• _THE RECORDS_:
________________

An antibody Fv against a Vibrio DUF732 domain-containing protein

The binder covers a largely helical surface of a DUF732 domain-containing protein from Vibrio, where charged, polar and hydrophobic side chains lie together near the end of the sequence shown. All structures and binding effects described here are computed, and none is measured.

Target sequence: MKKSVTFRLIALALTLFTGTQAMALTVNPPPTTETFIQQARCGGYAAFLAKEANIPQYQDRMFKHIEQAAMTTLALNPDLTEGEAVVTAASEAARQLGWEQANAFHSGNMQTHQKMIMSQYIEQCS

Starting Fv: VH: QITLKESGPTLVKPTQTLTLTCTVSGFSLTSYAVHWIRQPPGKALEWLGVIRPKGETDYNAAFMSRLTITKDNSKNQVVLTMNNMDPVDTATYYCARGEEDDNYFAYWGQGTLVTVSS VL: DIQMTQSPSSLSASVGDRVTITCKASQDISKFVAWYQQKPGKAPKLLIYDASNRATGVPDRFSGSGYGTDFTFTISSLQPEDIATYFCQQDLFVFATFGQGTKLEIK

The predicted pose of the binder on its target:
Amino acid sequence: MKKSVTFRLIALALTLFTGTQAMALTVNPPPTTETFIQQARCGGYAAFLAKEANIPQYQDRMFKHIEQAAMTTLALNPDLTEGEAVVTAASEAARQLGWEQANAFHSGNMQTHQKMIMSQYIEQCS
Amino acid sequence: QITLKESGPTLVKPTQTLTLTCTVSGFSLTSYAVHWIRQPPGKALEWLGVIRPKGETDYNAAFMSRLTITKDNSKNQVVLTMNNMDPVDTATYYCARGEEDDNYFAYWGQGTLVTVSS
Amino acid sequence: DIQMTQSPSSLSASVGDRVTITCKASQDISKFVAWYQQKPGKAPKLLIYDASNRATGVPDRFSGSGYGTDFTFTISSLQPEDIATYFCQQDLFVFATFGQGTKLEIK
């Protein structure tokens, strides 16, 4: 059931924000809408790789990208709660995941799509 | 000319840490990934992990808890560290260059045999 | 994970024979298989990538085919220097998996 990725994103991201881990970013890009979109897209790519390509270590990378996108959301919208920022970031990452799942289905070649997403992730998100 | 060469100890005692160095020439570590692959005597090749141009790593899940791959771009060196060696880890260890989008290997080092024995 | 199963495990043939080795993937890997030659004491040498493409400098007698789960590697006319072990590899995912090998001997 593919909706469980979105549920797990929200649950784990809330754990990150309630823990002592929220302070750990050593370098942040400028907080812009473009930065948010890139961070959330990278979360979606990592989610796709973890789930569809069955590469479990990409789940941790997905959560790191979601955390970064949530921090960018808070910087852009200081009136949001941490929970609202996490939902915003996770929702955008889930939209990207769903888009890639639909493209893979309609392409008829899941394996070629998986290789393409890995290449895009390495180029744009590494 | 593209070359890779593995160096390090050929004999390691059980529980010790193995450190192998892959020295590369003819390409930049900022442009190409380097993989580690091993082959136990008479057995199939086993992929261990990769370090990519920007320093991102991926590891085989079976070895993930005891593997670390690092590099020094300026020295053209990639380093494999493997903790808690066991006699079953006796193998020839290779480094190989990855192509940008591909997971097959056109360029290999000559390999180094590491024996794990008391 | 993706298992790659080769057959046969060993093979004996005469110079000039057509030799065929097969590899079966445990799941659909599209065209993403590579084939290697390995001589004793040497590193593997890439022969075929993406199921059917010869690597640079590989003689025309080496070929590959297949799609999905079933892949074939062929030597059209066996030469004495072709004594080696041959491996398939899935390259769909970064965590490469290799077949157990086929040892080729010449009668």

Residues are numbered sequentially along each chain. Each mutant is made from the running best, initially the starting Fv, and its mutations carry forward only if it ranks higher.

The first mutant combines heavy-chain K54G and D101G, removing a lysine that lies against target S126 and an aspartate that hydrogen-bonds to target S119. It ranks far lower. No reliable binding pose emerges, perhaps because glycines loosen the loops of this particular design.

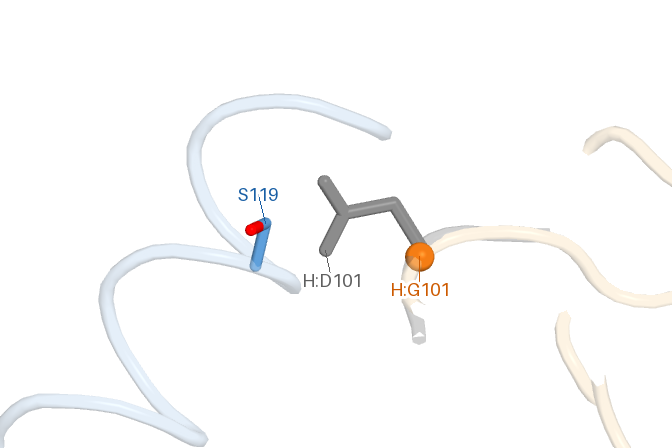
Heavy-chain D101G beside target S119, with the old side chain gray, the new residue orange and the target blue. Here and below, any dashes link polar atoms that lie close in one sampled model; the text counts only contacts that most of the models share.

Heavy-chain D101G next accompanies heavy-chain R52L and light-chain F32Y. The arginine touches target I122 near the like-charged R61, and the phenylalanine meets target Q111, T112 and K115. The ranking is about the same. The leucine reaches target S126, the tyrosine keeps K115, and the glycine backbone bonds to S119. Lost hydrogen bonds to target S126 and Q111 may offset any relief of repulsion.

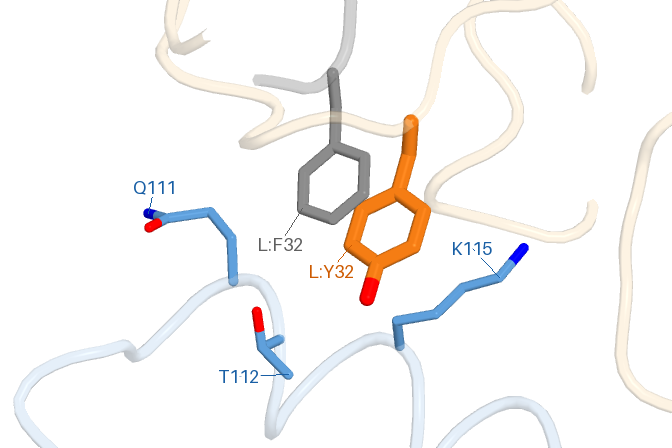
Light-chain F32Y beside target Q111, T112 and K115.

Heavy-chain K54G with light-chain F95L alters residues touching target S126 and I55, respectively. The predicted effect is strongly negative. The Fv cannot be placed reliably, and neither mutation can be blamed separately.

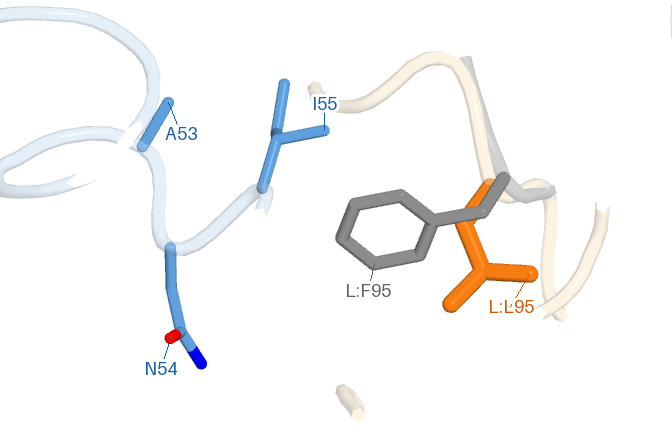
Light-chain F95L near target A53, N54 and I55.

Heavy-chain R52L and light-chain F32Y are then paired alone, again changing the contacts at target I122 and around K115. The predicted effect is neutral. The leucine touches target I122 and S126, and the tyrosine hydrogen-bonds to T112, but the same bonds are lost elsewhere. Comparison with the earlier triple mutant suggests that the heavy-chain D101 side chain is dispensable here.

________________

Consider the entries above and return each line with the string "ranks".

Residues are numbered sequentially along each chain. Each mutant is made from the running best, initially the starting Fv, and its mutations carry forward only if it ranks higher.
The first mutant combines heavy-chain K54G and D101G, removing a lysine that lies against target S126 and an aspartate that hydrogen-bonds to target S119. It ranks far lower. No reliable binding pose emerges, perhaps because glycines loosen the loops of this particular design.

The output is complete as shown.